By Russ Wellen, February 14, 2012
The new budget for fiscal year 2013 (which begins on October 1) just released, reports Chris Schneidmiller for Global Security Newswire, calls for the
Energy Department's semiautonomous National Nuclear Security Administration to receive $11.5 billion. … just shy of 5 percent above the amount allocated in the current budget … The budget would provide $7.6 billion for NNSA efforts to "maintain a safe, secure, and effective nuclear deterrent."
The other $2.5 billion …
… is proposed for NNSA initiatives to prevent the spread of nuclear weapons and related materials. [Nonproliferation, in other words. -- RW] That amount, if approved, would constitute a $163 million boost from the amount allocated for this year.
All in all …
… the administration is seeking $372 million less for weapons programs than it had anticipated requesting as of 2011.
Most encouraging of all:
The administration aims to freeze development of the Chemistry and Metallurgy Research Replacement complex at the Los Alamos National Laboratory in New Mexico, which would conduct work on materials such as plutonium employed in the U.S. nuclear arsenal. … Under the proposal, funding for the Los Alamos site … estimated to cost up to $6 … would be cut by $165 million and building would be pushed back by no less than five years.

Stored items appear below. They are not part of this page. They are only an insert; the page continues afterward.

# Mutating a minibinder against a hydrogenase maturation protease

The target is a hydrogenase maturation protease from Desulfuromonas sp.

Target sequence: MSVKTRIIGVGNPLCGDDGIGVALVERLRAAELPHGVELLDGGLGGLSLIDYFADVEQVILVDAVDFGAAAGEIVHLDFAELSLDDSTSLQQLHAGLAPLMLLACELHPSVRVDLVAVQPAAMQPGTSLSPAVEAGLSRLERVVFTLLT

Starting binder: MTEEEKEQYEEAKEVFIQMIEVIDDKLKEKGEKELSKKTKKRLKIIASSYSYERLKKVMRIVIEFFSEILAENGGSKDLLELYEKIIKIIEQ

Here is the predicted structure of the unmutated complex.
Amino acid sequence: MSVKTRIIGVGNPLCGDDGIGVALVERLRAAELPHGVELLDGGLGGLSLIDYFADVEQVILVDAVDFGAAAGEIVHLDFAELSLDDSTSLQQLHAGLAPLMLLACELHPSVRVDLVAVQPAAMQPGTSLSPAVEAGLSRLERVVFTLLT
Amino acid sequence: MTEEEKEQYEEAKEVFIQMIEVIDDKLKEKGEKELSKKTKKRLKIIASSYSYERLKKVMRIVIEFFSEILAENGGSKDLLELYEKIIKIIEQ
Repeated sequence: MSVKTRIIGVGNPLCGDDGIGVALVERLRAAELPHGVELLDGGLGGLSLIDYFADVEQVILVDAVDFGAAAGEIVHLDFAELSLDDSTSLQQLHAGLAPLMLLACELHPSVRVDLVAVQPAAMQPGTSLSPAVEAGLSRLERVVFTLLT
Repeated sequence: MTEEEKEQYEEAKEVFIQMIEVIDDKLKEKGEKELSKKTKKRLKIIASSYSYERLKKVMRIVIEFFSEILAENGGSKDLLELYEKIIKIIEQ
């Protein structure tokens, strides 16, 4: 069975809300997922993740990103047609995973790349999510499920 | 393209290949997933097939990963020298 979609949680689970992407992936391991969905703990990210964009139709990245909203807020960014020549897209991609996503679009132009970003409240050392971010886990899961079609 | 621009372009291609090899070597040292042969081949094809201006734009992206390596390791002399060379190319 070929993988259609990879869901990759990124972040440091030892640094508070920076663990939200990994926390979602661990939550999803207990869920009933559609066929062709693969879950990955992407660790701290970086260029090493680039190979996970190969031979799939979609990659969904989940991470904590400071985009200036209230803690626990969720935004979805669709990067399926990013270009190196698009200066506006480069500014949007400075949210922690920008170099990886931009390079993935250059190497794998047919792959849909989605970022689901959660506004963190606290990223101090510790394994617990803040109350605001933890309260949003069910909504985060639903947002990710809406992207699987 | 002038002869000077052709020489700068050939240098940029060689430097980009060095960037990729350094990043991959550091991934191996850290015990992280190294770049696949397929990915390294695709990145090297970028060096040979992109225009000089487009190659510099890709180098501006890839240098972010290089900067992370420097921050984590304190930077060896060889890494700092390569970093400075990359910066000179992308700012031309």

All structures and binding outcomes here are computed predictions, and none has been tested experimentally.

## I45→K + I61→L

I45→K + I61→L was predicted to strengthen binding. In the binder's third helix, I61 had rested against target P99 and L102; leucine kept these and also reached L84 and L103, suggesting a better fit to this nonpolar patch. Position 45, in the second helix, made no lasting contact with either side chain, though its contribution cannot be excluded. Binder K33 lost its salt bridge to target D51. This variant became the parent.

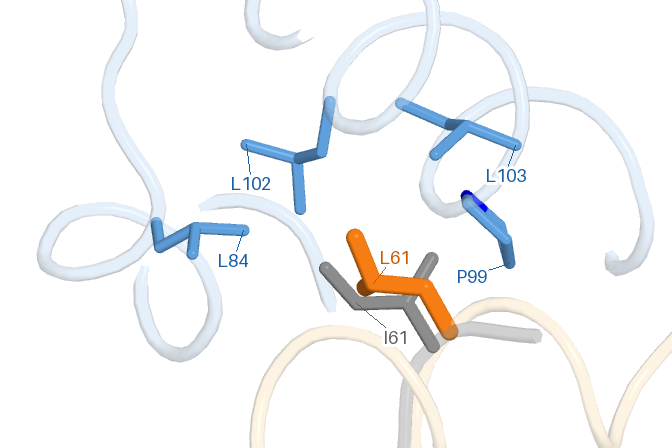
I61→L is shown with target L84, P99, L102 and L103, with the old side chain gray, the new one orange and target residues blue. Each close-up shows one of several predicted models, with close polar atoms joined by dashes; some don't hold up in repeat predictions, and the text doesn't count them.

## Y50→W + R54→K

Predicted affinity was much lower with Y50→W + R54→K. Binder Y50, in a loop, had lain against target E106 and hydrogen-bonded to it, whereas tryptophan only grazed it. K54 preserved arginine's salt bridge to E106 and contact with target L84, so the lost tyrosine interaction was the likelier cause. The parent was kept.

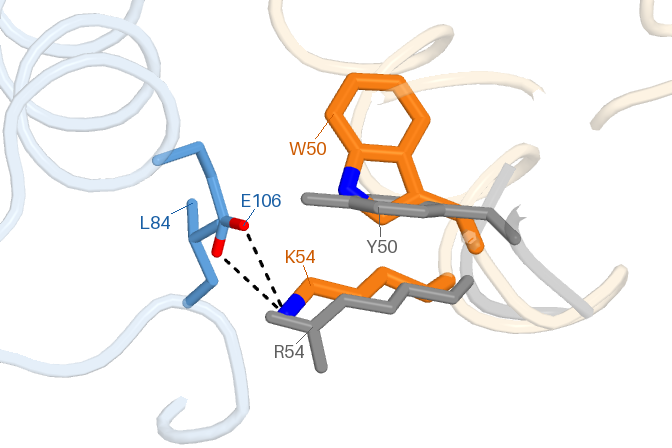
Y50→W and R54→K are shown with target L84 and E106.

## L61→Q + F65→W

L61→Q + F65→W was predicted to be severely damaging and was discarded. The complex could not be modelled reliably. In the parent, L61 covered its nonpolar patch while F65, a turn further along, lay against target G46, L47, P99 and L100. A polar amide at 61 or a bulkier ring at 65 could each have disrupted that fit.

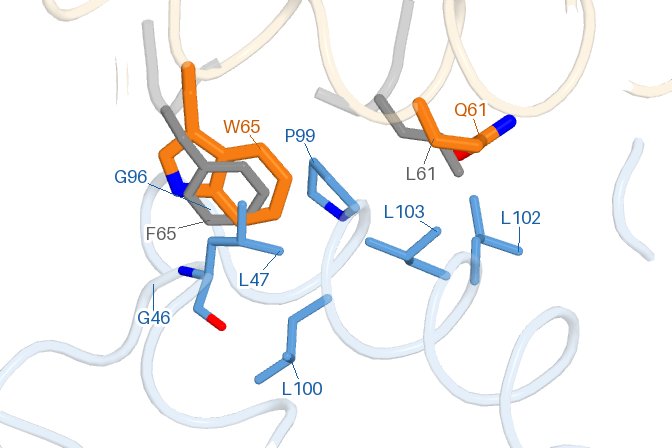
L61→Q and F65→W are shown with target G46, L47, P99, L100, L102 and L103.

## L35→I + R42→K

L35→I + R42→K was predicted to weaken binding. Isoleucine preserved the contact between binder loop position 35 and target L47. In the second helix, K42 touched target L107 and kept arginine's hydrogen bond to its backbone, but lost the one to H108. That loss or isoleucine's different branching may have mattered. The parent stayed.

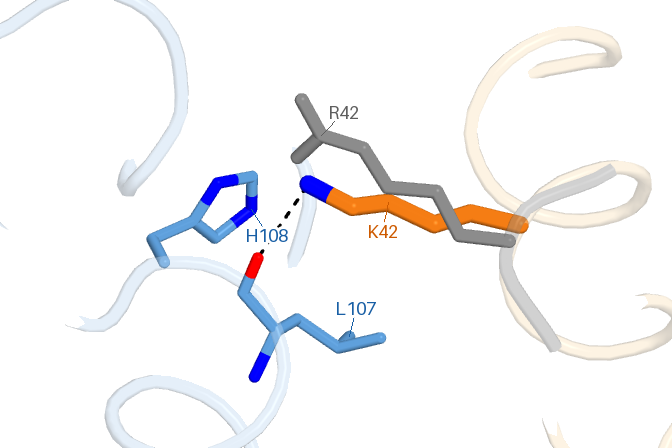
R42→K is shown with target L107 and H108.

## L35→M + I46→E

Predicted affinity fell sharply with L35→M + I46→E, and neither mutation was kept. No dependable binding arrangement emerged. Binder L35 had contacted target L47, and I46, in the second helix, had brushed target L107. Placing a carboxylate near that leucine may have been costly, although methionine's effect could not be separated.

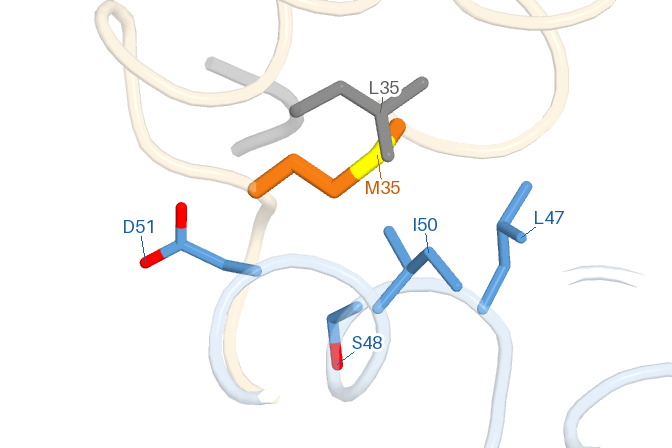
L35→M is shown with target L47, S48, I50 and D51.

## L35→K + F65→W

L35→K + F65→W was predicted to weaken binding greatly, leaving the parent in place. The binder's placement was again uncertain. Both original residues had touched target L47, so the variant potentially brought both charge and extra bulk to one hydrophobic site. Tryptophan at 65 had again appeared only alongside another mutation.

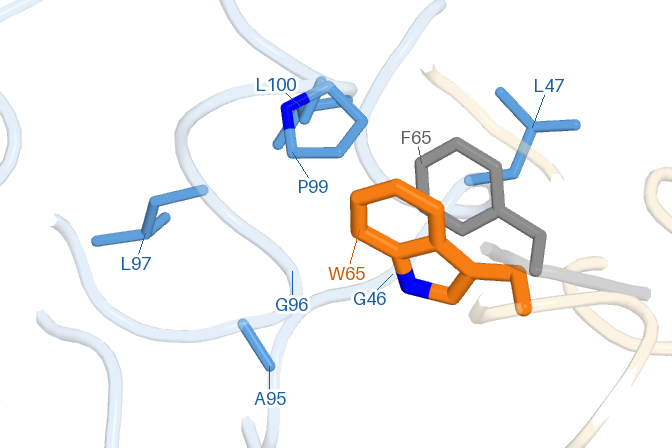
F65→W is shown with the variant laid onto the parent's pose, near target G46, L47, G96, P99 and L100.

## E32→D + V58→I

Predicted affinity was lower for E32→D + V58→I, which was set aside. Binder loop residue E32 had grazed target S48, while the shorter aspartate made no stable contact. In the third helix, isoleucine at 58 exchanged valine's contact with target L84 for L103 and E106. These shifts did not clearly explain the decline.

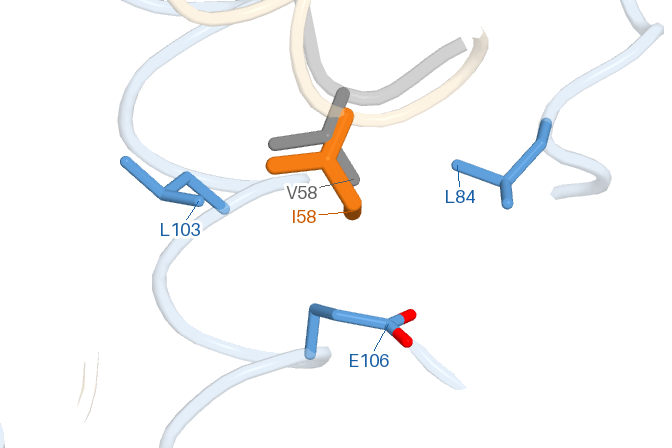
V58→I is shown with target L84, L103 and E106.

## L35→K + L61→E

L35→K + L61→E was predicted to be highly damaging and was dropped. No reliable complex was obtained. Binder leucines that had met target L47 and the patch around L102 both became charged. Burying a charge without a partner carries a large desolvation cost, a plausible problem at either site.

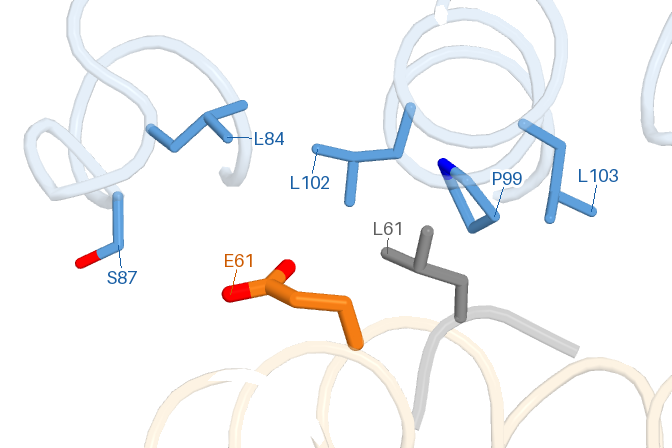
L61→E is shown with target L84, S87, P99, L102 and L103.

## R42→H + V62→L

This is the infamous plutonium pit -- the living, breathing heart of a nuclear warhead -- facility about which I frequently post. Much of the credit for inserting this major blip into the United States nuclear weapons-industrial complex goes to the Los Alamos Study Group (LASG). Among their protracted efforts to halt the CMRR-NF has been incessant lobbying on Capitol Hill and two separate lawsuits it has filed against the Department of Energy on the grounds that the planned facility is not environmentally safe.

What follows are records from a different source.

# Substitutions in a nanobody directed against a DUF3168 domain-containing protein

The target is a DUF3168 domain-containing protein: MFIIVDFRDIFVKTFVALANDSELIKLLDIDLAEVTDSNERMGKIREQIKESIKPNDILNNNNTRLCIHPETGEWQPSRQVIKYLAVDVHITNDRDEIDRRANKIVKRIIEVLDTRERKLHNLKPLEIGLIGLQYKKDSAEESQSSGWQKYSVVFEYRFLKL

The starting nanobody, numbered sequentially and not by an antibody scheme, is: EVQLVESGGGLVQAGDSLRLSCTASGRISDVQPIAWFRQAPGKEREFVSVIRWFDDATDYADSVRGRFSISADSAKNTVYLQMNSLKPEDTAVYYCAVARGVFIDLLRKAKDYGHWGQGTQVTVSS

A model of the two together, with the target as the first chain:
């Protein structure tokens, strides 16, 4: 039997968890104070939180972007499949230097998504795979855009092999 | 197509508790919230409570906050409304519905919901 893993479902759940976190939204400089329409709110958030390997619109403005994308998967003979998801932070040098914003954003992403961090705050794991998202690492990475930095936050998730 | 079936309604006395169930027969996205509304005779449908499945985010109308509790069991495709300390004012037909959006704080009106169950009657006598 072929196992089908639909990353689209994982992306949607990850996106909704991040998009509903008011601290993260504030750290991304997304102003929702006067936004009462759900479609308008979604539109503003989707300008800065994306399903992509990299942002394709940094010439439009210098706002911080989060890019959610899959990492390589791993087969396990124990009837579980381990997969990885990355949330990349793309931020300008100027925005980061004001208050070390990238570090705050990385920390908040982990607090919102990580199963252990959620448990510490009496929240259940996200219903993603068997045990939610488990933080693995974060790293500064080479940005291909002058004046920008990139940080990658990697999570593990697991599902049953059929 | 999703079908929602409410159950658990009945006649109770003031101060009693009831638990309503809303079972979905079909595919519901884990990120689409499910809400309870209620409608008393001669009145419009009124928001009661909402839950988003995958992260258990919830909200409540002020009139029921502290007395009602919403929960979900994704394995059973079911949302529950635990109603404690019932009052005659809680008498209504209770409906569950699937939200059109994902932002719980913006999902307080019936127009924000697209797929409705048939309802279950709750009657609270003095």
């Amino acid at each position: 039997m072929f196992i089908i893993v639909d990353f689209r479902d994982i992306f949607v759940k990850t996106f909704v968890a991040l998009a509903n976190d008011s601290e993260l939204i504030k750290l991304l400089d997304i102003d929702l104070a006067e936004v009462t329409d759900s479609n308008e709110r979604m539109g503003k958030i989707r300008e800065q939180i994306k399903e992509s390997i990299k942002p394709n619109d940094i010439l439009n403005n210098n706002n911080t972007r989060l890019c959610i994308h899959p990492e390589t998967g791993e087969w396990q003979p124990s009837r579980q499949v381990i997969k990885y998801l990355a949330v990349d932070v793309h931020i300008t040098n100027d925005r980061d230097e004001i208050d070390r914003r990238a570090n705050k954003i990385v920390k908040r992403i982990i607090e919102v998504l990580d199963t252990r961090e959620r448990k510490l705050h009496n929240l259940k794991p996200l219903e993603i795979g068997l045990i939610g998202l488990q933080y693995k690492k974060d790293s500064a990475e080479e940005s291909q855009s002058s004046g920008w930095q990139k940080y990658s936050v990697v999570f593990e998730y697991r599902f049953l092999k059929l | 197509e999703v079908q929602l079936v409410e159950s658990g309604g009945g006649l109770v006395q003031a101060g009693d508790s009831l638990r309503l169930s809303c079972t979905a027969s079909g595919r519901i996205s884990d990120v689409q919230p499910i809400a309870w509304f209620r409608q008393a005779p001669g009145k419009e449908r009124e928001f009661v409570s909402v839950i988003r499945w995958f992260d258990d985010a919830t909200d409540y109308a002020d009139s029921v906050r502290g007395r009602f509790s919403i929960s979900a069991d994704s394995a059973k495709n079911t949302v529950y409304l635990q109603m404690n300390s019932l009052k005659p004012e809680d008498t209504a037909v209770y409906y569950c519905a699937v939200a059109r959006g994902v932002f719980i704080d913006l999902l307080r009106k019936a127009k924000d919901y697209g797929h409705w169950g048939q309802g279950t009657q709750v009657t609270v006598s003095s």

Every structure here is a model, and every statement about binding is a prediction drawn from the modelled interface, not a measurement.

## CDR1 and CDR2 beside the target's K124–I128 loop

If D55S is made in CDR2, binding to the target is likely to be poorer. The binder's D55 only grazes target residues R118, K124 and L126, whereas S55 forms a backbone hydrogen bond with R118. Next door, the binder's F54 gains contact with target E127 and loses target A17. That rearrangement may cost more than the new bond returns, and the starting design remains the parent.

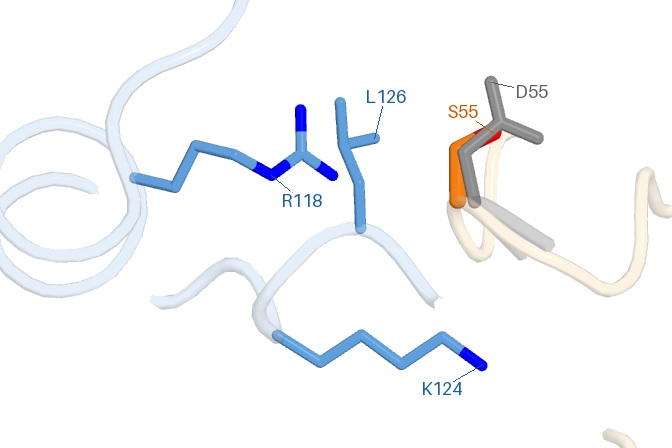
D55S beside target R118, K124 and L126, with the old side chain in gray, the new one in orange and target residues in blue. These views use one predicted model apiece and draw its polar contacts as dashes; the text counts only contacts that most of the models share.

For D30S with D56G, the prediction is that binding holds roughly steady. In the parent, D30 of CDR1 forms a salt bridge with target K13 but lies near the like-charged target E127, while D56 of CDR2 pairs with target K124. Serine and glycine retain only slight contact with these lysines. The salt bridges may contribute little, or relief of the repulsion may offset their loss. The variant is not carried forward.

Another factor in the CMRR-NF's delay is an economic climate that makes even Republicans open to the idea of defense cuts. The Pentagon, meanwhile (or elements thereof), with its unique talent for sensing the opportunity in any crisis, stands ready and willing to re-allocate money to weapons systems it can actually use, instead of just brandish (as with nuclear deterrence).

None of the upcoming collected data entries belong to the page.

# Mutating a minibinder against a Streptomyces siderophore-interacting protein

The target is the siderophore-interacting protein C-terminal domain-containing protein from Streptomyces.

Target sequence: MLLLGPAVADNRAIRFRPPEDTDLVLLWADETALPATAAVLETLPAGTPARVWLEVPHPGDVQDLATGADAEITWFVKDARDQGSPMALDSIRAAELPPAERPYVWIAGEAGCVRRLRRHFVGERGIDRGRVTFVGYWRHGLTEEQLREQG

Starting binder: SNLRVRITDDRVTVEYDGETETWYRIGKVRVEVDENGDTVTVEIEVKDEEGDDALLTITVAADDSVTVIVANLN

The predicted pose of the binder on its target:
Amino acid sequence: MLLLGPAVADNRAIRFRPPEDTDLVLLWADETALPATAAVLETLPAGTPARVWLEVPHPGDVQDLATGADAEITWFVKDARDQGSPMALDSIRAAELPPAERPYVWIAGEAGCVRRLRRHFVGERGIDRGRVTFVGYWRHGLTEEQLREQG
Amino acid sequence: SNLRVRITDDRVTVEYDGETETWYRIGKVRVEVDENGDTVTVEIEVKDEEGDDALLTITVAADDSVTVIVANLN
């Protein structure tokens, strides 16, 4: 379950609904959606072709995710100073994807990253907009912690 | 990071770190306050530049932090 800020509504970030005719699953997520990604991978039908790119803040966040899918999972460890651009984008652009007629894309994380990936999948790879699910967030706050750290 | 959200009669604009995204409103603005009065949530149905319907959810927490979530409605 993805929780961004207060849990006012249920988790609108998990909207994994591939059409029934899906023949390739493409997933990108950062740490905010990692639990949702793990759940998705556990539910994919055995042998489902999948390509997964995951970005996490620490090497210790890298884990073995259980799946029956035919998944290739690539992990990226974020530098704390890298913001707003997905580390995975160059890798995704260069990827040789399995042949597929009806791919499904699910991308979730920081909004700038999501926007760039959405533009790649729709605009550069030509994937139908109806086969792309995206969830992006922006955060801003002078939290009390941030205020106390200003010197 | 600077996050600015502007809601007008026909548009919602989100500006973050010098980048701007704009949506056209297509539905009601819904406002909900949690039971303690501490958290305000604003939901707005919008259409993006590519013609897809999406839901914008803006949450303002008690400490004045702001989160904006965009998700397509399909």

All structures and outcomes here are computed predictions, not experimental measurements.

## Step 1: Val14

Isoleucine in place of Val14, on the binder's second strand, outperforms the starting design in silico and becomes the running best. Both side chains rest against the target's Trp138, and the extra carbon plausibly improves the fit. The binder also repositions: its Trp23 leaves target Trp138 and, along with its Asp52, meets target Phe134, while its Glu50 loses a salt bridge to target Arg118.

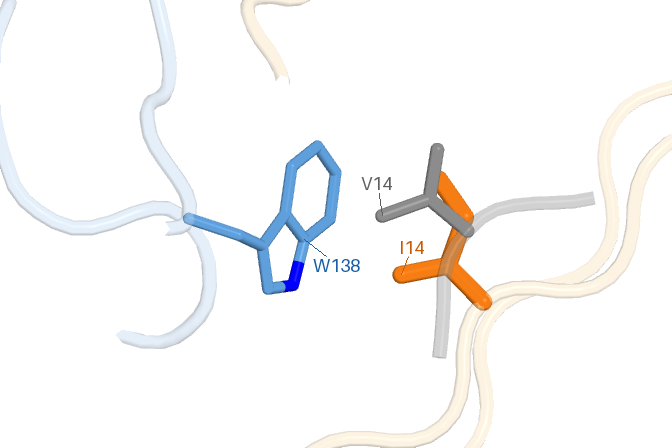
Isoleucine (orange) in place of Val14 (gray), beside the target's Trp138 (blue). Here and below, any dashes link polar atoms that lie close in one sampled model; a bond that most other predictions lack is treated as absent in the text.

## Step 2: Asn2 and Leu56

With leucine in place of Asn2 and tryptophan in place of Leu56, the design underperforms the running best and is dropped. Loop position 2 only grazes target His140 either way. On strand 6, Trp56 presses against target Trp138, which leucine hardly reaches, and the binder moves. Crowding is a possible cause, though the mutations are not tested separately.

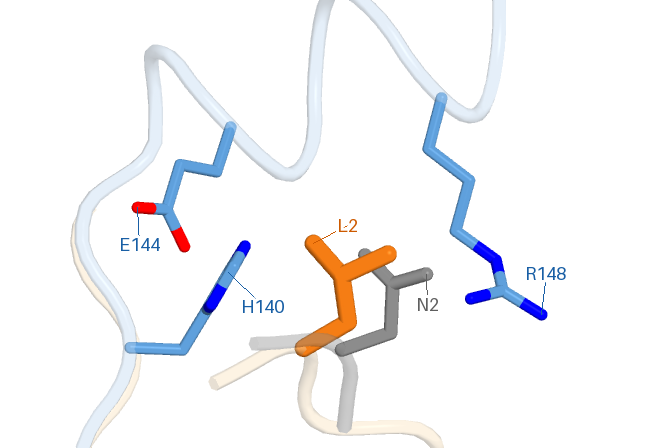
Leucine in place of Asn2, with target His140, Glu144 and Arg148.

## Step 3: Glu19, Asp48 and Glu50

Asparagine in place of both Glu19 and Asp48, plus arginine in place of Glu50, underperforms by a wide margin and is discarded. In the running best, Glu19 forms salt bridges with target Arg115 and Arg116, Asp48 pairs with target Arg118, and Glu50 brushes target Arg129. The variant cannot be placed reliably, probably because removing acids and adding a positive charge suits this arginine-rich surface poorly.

In one of its press releases on this development, LASG Executive Director Greg Mello reminds us of the extent to which the CMRR-NF is a boondoggle.
The CMRR project has been a fiasco from the get-go. In the beginning, [the National Nuclear Security Administration and the Los Alamos National Laboratory] proposed CMRR structures which even the most cursory examination revealed could never be built. The construction materials specified in environmental documents could not have built a shed, much less a fortified, seismically-sound nuclear facility to hold and protect several tons of plutonium. As the project developed, NNSA and its contractors kept the bad news from Congress, as they always do, until the last moment. … Right now, NNSA is spending between one-half and one million dollars per day to design a facility which is highly unlikely to ever be built -- and if it were, much of the design would need to be redone anyway.
In the LASG's most recent bulletin, Mello also reminds us:
This is not an Obama-led “nuclear disarmament” decision. This decision has nothing to do with disarmament. CMRR-NF is being rejected, for now, on very strong factual and management grounds by the Pentagon, DOE, and NNSA itself, among many others.
The postponement of CMRR-NF certainly doesn't kill, but it at least clips the wings of two birds with one stone: the United States nuclear-weapons program and any future nuclear-weapons boondoggles.